The research, published in the Journal of Engineering Science, focuses on affine nonlinear systems, which are prevalent in modern intelligent systems such as power grids, high-speed railways, and deep-space and deep-sea exploration. Traditional methods like fuzzy control, adaptive control, and sliding mode control ensure system stability but often fall short in achieving optimal control performance. Moreover, these methods typically rely on the initial state or controller parameters to determine convergence time, limiting their flexibility and adaptability.
Yang and his team have developed a prescribed-time fault-tolerant control strategy based on zero-sum differential games. This innovative approach transforms the fault-tolerant control problem into an adversarial optimization problem, leveraging an auxiliary function with time and space constraint characteristics. “By introducing an auxiliary function that constrains the system state within a prescribed time and desired accuracy, we can ensure that the system achieves both stability and optimal control performance,” explains Yang.
The researchers employed neural-network technology to mitigate the “curse of dimensionality,” a common challenge in solving complex optimization problems.
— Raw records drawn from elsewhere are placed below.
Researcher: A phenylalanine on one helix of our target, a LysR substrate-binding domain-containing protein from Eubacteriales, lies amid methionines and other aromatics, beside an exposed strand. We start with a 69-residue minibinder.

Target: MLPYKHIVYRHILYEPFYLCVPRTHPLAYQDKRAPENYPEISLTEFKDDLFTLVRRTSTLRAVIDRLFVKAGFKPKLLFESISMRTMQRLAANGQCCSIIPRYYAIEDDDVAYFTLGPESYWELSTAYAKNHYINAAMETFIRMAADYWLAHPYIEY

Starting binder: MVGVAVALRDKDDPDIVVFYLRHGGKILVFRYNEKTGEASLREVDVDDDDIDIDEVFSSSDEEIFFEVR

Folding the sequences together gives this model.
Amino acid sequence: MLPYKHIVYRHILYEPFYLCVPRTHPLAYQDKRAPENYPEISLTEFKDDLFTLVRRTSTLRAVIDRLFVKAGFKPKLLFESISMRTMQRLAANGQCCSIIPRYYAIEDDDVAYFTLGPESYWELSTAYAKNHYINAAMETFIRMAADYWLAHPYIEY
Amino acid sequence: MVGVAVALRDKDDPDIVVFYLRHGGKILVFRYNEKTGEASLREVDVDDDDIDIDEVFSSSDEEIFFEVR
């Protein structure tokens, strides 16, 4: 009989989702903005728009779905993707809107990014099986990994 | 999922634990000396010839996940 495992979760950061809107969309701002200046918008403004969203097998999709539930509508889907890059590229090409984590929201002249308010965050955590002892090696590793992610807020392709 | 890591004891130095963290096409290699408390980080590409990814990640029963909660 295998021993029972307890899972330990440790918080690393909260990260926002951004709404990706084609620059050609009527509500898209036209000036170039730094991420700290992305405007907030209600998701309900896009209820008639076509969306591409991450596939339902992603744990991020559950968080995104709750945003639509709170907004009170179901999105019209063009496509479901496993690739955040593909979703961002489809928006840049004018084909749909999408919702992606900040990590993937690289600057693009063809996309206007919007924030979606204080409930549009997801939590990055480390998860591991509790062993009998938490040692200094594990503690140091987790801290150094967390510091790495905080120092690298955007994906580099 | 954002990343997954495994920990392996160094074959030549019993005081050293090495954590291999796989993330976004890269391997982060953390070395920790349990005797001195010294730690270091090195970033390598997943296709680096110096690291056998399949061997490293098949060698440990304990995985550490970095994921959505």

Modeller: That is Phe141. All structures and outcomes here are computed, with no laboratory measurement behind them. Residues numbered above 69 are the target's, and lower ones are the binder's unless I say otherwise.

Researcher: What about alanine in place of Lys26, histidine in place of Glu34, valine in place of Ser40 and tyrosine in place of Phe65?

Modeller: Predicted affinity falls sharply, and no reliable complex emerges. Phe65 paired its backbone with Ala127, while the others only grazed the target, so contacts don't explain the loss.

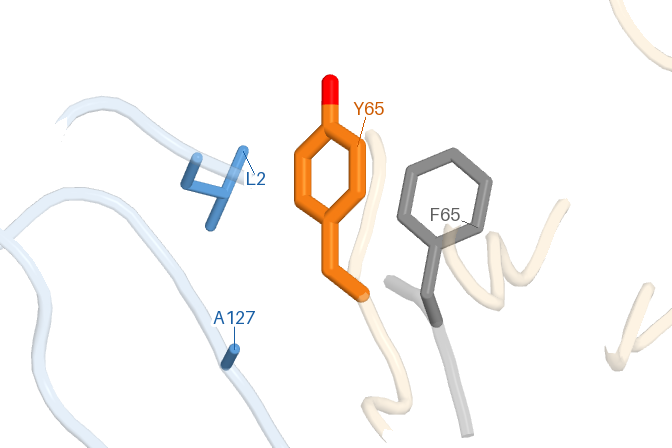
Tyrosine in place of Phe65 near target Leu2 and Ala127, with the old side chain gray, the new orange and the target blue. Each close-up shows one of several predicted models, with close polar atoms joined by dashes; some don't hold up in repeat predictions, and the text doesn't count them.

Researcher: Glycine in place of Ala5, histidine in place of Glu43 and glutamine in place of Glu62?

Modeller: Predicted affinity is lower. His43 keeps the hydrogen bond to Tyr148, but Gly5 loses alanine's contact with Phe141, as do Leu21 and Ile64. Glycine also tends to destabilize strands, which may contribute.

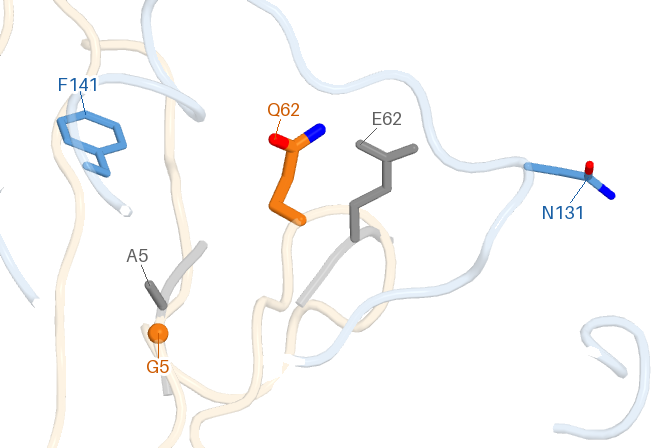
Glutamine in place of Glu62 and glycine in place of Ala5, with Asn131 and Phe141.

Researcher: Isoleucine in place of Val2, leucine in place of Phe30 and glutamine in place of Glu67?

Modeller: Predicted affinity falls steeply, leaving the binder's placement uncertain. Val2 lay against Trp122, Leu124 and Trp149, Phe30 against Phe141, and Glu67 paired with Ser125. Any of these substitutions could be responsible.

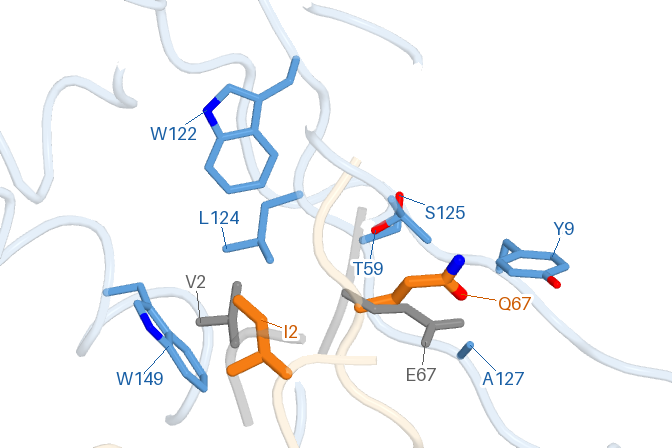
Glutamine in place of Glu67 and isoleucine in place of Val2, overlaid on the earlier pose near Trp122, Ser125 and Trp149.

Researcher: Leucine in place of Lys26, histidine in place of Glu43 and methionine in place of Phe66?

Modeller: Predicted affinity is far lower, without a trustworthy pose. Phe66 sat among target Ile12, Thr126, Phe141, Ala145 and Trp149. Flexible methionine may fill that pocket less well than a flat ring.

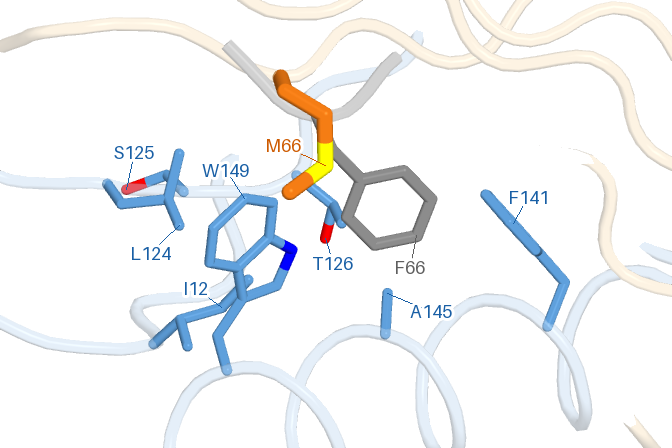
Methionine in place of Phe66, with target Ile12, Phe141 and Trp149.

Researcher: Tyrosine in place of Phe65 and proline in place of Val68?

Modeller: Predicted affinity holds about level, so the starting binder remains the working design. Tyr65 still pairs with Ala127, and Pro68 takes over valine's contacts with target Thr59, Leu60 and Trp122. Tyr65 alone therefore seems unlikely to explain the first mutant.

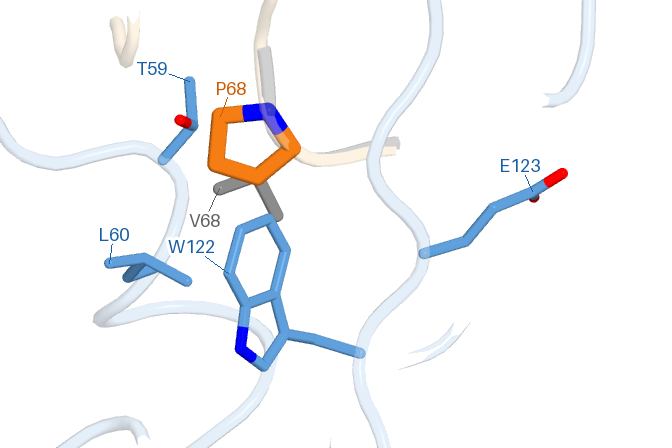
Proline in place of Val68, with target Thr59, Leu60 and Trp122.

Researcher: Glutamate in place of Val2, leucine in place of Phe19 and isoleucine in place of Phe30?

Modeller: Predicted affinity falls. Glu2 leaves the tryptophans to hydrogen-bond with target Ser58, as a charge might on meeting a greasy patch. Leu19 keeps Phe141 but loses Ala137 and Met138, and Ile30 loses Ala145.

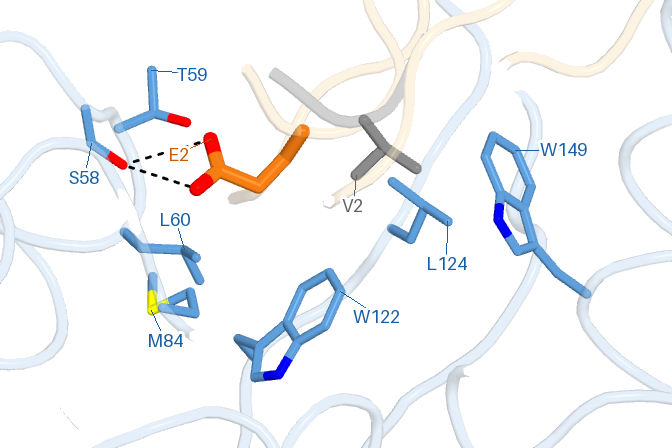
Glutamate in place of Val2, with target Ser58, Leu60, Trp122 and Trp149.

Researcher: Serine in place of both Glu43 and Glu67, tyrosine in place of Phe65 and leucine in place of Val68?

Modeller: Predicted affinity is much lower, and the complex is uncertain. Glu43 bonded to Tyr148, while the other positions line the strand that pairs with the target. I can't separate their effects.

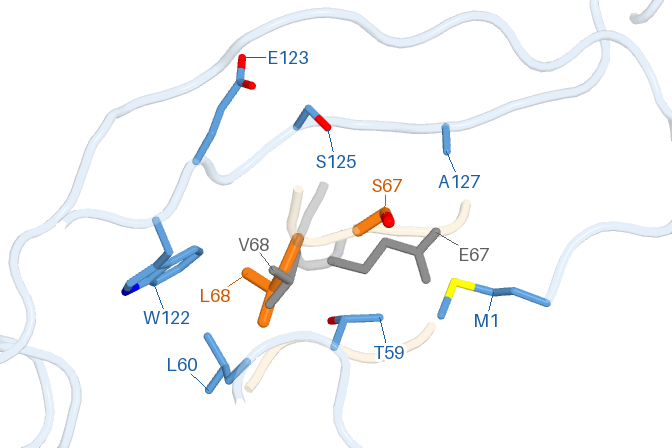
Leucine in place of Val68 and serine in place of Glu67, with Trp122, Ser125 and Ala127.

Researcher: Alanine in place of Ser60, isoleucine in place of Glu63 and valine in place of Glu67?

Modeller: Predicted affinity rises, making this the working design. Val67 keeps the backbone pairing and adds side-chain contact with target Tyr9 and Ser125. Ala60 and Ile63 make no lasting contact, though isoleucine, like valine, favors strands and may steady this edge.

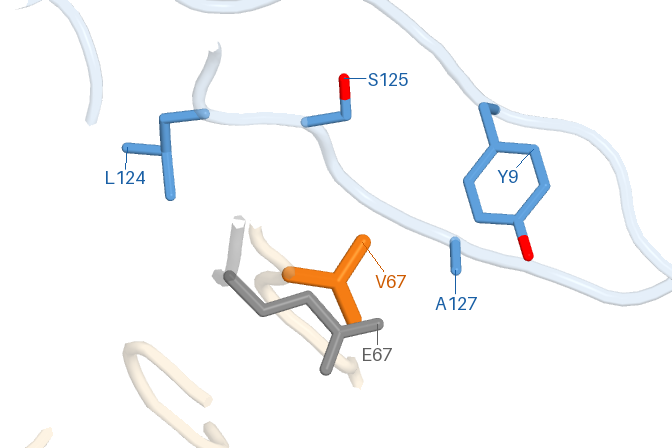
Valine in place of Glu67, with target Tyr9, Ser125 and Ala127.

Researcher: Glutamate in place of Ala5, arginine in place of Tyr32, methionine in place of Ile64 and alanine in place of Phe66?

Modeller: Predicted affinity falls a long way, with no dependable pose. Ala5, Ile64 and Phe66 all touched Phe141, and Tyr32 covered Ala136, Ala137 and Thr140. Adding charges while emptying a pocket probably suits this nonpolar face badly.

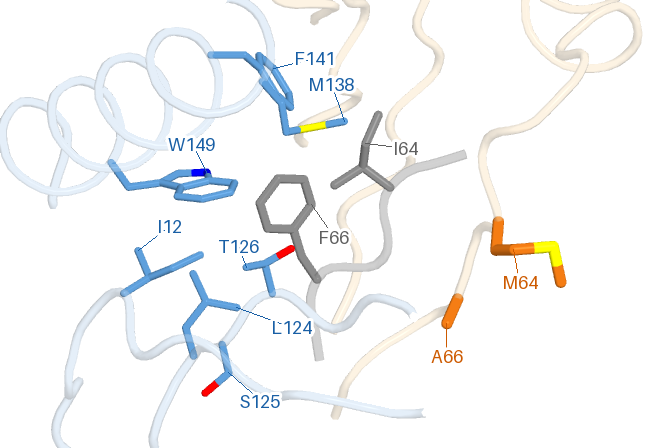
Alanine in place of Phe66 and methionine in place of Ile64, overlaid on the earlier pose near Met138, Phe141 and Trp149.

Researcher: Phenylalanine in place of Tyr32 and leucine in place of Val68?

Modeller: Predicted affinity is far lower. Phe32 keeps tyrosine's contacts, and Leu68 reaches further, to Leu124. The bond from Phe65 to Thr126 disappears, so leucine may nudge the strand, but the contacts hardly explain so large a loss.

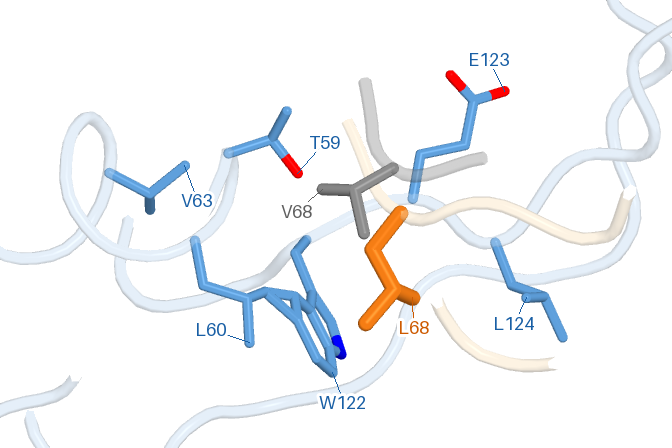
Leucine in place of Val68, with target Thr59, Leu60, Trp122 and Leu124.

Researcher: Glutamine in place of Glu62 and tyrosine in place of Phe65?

This adaptive dynamic programming framework significantly reduces algorithm complexity and enhances the system’s ability to adapt to multiplicative faults. “Our method not only explicitly defines the convergence time but also synchronously optimizes control performance,” Yang adds.
The practical implications of this research are profound, particularly for the energy sector. Power grids, for instance, require robust control systems to maintain stability and efficiency, especially in the face of actuator faults. The ability to predesign the convergence time ensures that the system can quickly recover from faults, minimizing downtime and enhancing overall performance. This is crucial for preventing cascading failures that could lead to widespread blackouts and significant economic losses.
In a simulation involving a two-link robotic manipulator, the researchers demonstrated that their method could effectively handle actuator faults and bias faults, ensuring that the system converged within the desired accuracy and prescribed time. The results showed stable tracking performance across different initial states, controller parameters, and prescribed times, highlighting the method’s robustness and adaptability.
The contributions of this study are threefold. First, it employs a zero-sum differential game framework to design an optimal fault-tolerant control strategy, ensuring both stability and optimal control performance in finite time. Second, it accounts for the coexistence of actuator partial faults and bias faults, addressing a gap in existing algorithms. Third, it enables users to predesign the convergence time, making the system’s performance independent of initial states or controller parameters.
As the energy sector continues to evolve, the demand for advanced control systems that can handle complex and dynamic environments will only grow. This research paves the way for more resilient and efficient control systems, ultimately enhancing the reliability and safety of critical infrastructure. “Our work represents a significant step forward in the field of fault-tolerant control,” Yang concludes. “It opens up new possibilities for improving the performance and robustness of intelligent systems across various industries.”
The study, published in the Journal of Engineering Science, underscores the importance of interdisciplinary research in addressing real-world challenges. By integrating principles from differential games, neural networks, and control theory, Yang and his team have developed a solution that could have far-reaching implications for the energy sector and beyond. As the world becomes increasingly interconnected and reliant on complex systems, the need for advanced fault-tolerant control strategies will be paramount, shaping the future of technology and infrastructure.